In today's gospel [Mk 10: 17-31]  a young man asks Jesus how to inherit eternal life.  That term in Latin is percipeo which can have more than one meaning, but the original Greek, kliranameo, is unforgiving:  it means exactly what it means in English.  The young fellow knows he is a child of God and he wants to enjoy the abundant life that should be his own birthright.  Jesus replies by reciting the Commandments; he ad libs an extra one but the young man apparently doesn't catch it.  Rather, he replies that he has done every one of those commandments, all of which are relational.  Speaking in modern terms, we might say he treats other people right.  He is a good person, and he should be doing fine.  But he isn't.  He knows perfectly well that something is missing, something that is interfering with having a meaningful, contented, fulfilling life, with true peace of mind.

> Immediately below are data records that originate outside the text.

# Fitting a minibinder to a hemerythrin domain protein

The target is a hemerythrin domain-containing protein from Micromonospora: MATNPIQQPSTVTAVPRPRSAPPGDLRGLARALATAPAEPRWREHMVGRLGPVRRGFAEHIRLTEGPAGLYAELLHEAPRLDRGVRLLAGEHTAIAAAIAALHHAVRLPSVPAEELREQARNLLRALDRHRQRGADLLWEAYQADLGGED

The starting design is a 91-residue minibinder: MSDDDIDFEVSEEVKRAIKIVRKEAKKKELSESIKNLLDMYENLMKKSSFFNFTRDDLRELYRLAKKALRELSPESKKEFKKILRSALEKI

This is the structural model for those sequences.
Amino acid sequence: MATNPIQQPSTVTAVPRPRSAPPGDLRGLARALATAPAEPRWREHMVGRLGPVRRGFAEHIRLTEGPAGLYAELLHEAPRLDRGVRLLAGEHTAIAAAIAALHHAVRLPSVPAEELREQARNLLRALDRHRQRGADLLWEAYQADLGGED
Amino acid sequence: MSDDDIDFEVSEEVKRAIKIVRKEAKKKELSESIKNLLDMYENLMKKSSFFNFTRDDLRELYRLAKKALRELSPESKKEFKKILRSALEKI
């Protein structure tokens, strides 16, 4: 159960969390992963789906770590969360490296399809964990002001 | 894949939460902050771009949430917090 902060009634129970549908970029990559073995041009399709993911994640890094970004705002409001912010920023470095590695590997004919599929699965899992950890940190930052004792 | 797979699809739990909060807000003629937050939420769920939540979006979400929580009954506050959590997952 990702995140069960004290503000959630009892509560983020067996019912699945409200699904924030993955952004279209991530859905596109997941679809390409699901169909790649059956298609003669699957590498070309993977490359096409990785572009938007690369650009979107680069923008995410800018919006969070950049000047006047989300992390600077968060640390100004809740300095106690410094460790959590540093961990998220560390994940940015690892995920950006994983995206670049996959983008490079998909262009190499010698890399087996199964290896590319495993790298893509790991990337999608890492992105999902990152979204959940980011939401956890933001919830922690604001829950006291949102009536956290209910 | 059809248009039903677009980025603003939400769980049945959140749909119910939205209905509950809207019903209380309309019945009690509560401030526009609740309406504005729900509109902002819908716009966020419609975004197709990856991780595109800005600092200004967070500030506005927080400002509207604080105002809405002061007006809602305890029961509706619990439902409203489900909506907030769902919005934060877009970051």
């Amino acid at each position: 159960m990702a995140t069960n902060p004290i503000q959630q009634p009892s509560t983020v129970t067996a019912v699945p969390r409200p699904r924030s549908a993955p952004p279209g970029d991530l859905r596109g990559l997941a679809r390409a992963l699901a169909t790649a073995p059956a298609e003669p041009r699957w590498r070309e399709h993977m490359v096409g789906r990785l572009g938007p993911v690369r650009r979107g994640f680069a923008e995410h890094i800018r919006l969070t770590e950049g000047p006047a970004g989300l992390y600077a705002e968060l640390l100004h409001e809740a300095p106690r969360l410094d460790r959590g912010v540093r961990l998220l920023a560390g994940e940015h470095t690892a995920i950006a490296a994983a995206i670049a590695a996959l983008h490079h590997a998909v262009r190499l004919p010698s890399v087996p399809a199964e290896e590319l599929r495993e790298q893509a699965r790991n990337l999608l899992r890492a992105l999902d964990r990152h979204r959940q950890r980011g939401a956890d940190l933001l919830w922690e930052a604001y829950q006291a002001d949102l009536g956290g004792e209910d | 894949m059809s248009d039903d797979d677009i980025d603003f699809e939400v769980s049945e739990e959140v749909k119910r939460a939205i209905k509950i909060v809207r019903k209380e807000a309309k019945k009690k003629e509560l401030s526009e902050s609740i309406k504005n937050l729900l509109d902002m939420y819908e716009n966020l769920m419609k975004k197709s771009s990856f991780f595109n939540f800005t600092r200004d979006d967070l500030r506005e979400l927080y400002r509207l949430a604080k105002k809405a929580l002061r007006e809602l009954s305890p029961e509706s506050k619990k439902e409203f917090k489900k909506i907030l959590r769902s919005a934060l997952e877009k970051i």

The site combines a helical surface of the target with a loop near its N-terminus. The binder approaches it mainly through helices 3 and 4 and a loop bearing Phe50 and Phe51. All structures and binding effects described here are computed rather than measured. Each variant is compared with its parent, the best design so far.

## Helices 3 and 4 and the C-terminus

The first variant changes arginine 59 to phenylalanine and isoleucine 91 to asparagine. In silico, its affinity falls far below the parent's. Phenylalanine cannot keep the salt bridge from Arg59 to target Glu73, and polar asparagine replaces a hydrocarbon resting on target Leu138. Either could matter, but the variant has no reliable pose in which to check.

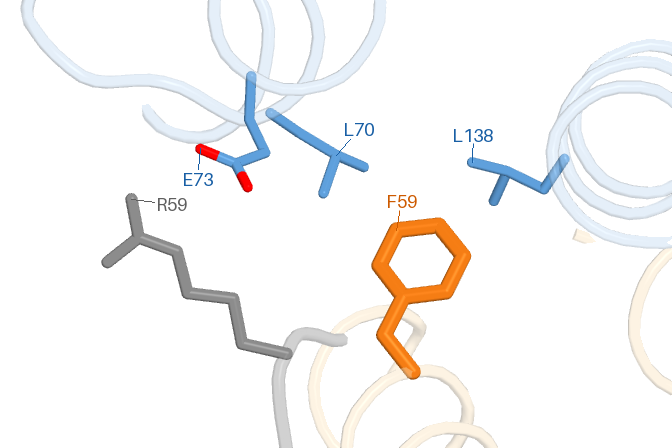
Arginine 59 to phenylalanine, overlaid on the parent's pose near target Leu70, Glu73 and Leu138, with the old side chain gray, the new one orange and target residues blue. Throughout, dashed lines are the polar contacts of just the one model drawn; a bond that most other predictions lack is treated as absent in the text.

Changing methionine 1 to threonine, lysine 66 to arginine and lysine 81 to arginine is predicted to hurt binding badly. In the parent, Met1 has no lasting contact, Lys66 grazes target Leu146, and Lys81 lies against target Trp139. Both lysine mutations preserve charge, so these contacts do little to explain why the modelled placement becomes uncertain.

Jesus identifies what is standing between the young man and right relationship with God.  The problem is attachment to wealth.  Eternal life describes the bond between the believer and the enduring values of the Kingdom of God.  It describes relationship between humans and Christ, bringing us personal experience of the living, loving Spirit of God.  Passion for possessions has permanently blocked the total surrender to  God that God seeks, and the life commitment binding followers of the Lord.  Jesus tells the young man to sell what he has, give to the poor, and follow.  That command is unacceptable to the rich fellow and he goes away sad, and unsaved.  Jesus has previously taught against accumulation of wealth and warned that one cannot serve two masters.

Our own Archbishop Desmond Tutu on one occasion was asked why the African Christians were fervent in a way that western Christians aren't.  Easy, said Tutu, the poor don't have anything in between themselves are God, westerners are rich.  That is an important word to us as to how we steward what we have received, to ensure that nothing outranks God in our hierarchy of values.

Later, back at the ranch,  Jesus says that it is easier for a rope to go through the eye of needle than for wealthy people to enter the Kingdom of God. (Recent linguistic scholarship favours the translation, 'rope' rather than the traditional 'camel.')  The disciples, who as good Jews have been bought up on prosperity gospel, are blown away, wondering if all rich folks are doomed, but Jesus assures them that anything is possible for God.

We too can be good people, live pious lives, and treat others well, and still miss the boat.  Jesus beckons us to make a course correction into eternal life.